First of all, I want to thank my Facebook friend for suggesting the theme for this blog post…..so thanks to you, Gordon Williams.
I was born in 1949 and lived in the North with my Northern parents until I came to live in the South in the summer of 1973.
I feel I am a true Northern woman and am proud of my Northern roots and I have tried to make my children be aware of being half Northern…..or North Eastern. I am proud to have been born and bred in North East
I sometimes think that the North East is sometimes forgotten especially down here in the South….even though I have found that I have met an awful lot of people that have moved down here like I did….usually connected to jobs etc.
I wonder what life would have been like if I had stayed up the North East. One thing I would have been a “mam” and not a “mum”….but hubby always talked of going back South and that is what we did.
I like to think that I have still got my accent, but am told that I talk “posh” now…..no I do not think so.
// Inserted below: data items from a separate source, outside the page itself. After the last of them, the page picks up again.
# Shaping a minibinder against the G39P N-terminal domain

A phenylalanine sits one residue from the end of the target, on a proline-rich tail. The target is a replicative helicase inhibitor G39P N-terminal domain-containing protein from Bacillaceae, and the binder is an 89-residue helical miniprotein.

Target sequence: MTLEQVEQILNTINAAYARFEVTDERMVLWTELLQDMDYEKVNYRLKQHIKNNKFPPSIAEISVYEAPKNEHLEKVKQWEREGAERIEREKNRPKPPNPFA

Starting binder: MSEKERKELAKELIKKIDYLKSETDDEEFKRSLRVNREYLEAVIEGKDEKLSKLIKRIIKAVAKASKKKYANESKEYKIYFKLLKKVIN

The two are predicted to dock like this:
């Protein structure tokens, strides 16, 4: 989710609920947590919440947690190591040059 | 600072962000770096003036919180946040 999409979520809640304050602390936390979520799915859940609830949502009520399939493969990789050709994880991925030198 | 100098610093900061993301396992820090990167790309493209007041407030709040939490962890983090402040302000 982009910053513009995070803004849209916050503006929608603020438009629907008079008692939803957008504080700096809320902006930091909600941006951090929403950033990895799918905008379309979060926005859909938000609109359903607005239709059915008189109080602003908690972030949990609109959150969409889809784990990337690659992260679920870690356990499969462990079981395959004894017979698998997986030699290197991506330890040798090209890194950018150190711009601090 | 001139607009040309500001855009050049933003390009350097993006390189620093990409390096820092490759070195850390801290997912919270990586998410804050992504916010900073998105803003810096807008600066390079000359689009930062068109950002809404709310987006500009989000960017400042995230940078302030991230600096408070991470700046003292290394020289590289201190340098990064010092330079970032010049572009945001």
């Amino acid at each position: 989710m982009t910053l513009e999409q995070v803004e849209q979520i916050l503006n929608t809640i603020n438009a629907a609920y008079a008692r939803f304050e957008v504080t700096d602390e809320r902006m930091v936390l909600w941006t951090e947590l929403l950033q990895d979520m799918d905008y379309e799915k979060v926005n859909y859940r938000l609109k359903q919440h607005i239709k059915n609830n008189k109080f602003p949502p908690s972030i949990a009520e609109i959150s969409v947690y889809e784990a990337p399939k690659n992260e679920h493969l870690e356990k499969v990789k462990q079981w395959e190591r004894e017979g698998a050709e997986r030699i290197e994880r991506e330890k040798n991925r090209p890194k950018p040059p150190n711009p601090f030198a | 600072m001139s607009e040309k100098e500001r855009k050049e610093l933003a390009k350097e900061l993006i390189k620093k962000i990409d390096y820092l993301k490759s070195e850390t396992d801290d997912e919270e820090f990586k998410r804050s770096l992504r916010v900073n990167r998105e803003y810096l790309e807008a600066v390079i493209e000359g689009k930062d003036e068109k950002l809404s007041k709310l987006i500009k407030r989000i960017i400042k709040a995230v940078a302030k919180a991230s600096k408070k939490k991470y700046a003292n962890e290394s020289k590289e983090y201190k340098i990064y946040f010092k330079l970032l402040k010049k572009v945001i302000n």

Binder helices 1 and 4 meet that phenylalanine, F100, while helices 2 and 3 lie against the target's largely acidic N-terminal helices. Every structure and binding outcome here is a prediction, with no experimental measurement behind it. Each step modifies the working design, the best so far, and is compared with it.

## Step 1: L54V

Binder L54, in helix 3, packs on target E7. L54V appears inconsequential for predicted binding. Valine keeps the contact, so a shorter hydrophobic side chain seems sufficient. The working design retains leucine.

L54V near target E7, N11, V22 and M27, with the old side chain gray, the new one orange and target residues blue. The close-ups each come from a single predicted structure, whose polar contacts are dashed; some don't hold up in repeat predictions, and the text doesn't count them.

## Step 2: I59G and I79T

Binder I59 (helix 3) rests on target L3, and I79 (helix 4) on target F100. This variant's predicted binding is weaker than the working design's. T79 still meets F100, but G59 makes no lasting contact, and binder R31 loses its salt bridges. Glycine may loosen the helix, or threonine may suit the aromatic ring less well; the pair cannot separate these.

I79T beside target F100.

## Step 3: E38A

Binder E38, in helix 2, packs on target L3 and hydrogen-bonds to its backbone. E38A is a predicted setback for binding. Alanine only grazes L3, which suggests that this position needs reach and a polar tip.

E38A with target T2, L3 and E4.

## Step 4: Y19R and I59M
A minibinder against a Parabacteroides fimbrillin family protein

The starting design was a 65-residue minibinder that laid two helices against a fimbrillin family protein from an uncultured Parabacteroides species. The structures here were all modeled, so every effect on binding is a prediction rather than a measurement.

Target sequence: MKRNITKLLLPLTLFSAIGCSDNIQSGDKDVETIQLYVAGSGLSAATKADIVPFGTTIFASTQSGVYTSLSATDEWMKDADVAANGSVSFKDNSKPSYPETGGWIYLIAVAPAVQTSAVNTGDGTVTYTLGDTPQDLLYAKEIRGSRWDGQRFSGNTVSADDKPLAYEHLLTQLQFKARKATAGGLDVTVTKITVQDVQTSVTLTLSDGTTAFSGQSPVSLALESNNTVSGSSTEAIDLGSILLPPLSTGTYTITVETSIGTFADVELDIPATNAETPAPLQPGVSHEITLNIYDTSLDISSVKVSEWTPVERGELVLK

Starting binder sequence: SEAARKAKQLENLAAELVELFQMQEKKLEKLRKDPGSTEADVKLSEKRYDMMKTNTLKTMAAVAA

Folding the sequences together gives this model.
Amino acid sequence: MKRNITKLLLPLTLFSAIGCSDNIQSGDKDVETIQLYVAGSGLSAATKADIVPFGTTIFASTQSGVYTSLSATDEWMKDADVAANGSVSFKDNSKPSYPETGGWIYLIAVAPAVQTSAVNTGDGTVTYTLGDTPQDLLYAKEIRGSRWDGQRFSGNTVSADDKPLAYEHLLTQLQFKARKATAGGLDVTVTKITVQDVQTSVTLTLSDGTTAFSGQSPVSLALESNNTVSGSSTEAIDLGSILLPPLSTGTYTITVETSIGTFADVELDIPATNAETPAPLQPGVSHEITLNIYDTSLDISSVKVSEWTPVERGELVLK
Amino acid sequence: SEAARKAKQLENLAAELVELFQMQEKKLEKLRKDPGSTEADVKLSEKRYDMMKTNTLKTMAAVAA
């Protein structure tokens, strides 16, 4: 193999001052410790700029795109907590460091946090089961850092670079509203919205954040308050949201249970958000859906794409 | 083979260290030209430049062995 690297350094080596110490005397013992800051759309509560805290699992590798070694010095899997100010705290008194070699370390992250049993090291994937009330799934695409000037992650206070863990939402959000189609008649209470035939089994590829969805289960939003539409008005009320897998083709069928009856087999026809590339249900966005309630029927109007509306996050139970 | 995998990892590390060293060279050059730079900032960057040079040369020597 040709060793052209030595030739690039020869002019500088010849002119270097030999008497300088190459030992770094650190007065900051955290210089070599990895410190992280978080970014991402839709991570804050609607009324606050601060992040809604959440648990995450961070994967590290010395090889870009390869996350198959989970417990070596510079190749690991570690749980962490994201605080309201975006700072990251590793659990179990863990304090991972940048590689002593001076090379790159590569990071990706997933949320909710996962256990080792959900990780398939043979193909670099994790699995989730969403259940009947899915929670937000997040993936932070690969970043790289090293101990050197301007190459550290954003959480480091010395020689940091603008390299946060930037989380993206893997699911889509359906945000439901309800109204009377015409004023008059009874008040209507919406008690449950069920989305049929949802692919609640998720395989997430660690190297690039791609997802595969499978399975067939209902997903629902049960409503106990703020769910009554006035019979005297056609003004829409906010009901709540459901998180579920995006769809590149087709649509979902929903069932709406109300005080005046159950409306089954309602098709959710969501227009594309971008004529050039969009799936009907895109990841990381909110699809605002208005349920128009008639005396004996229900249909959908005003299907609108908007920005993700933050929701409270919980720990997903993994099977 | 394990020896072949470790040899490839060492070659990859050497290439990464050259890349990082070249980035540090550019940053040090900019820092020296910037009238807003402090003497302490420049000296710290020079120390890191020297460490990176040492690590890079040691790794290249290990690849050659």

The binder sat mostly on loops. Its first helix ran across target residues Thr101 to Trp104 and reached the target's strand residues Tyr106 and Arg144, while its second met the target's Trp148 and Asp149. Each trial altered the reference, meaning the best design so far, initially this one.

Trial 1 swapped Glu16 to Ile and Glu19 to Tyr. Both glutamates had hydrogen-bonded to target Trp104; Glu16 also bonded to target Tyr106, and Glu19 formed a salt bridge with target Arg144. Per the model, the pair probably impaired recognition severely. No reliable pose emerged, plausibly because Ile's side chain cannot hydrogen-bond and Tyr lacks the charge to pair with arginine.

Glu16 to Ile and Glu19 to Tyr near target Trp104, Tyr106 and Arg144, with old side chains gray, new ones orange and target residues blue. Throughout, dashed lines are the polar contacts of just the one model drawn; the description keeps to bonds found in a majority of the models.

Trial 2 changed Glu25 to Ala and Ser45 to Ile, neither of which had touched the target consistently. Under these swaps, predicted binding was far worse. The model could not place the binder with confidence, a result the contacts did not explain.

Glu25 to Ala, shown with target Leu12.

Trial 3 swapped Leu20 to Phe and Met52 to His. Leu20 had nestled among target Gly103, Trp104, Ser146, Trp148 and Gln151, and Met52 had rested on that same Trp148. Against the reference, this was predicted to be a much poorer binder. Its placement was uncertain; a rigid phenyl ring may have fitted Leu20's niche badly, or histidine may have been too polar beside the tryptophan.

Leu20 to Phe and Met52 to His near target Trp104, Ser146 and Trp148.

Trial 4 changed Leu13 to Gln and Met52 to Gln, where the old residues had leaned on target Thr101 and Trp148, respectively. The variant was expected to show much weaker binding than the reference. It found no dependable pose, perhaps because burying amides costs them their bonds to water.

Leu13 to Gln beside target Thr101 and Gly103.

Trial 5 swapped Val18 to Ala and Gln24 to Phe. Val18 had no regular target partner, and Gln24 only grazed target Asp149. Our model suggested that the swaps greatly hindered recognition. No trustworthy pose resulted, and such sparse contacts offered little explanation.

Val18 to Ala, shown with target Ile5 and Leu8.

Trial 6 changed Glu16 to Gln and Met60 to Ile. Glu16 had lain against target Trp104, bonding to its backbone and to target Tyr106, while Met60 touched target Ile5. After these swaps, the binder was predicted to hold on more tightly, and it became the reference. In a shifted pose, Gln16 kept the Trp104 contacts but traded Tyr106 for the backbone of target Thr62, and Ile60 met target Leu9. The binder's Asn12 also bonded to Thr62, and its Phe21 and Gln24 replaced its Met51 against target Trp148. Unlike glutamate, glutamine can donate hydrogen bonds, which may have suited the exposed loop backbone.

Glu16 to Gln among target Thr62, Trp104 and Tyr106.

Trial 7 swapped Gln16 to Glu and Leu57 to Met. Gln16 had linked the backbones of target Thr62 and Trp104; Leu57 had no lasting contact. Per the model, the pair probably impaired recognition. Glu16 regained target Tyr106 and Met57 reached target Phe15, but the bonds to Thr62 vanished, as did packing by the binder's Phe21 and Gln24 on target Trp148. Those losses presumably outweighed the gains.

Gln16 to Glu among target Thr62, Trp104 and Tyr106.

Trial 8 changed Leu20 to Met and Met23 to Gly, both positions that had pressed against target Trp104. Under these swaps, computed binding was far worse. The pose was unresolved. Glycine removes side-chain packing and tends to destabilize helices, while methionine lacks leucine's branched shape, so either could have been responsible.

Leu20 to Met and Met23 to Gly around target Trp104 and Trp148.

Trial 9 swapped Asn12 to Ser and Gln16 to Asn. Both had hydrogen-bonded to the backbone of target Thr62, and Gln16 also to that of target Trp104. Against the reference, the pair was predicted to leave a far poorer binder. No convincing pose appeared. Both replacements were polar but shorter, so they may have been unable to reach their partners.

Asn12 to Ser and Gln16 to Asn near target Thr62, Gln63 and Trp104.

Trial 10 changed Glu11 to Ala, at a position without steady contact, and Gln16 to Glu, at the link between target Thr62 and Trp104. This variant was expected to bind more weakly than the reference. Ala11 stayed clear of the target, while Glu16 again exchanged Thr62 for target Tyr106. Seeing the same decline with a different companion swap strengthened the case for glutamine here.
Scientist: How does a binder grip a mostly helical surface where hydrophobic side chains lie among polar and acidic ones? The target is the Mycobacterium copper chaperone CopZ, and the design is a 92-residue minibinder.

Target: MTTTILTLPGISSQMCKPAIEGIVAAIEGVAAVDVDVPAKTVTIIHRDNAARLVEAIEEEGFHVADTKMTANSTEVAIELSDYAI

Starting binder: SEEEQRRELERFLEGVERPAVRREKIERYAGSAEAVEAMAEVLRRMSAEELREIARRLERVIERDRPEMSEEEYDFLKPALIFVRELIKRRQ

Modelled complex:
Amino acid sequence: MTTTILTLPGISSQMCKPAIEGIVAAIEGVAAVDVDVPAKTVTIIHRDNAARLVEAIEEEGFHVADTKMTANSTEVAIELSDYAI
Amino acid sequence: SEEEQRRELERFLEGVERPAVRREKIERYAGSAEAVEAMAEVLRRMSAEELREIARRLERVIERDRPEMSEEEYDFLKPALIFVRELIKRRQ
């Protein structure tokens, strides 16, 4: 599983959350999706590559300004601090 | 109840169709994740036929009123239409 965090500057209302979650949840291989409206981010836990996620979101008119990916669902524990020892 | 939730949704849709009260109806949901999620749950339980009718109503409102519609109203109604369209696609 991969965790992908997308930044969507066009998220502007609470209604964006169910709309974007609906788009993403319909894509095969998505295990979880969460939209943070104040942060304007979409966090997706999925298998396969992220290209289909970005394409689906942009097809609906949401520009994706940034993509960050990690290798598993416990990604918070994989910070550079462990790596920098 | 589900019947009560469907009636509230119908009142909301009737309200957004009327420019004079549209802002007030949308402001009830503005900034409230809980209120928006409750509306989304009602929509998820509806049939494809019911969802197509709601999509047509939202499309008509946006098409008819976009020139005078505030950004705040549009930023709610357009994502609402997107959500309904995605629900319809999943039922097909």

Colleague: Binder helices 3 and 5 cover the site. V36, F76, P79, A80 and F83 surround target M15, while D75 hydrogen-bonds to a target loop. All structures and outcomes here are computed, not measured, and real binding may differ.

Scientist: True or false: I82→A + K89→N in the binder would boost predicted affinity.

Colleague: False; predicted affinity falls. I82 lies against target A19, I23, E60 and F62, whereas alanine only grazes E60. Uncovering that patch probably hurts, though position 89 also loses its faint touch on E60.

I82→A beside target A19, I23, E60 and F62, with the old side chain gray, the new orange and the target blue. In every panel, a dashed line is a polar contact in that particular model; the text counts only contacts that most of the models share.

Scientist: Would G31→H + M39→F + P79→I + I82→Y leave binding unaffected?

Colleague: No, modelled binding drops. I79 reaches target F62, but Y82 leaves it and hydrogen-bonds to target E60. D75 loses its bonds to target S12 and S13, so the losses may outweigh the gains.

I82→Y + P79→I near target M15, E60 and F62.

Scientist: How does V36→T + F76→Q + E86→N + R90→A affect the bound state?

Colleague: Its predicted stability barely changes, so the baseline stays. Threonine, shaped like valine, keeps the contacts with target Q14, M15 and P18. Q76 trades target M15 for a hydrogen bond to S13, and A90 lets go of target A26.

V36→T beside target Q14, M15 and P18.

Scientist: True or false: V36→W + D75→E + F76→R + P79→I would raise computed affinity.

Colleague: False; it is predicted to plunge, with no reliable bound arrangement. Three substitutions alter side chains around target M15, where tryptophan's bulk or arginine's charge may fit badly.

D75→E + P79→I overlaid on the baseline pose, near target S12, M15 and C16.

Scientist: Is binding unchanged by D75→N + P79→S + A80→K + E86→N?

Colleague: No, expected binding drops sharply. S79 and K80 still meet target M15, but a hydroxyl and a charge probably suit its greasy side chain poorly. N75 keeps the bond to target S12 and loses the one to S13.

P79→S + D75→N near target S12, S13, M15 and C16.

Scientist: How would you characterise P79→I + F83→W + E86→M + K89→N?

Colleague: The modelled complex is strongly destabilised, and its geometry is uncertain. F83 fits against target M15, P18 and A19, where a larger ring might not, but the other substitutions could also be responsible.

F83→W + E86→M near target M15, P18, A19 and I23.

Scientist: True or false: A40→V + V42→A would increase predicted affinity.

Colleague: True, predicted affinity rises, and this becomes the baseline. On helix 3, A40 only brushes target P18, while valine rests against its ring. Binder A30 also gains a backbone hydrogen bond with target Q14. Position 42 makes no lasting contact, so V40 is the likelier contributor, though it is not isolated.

I only know that I have a better accent than Brenda Blethwyn….”Vera”.
Apart from one brother……the rest of my siblings still live in NorthEast and any trips”back home ” have never been forgotten.
Have never forgotten my school days in the North and finding school friends from my senior school on Facebook has been very special……I was picked on a lot when at school…I will not call it “bullied” even though today it would be called that…..but I am sure it made me the strong person that I feel I am now…..I know I am.. no “snowflake”.
I was 24 when I first left the North East and now I am 71……so work that out…..those roots have never left me.
I miss the North East….the people……the family still up there and their friends that have become like family….stotty cake and I can still make a decent panackaly.
I miss not being able to see the sea in the distance…the drizzly rainy days that last the whole day….the smell of crisps in the air when the wind was in the right direction
Have travelled back in the coach and by train and love every bit of it…..hearing the Northern accents around you as you travel north. The feeling of not being the only person talking like that and also fully aware that you are also a stranger……that’s one of the hardest things.
But my mum and dad are buried up there so it’s always “home” at the back of my mind as being here in Guildford is “home” for my children and that is why I have stayed “down south”.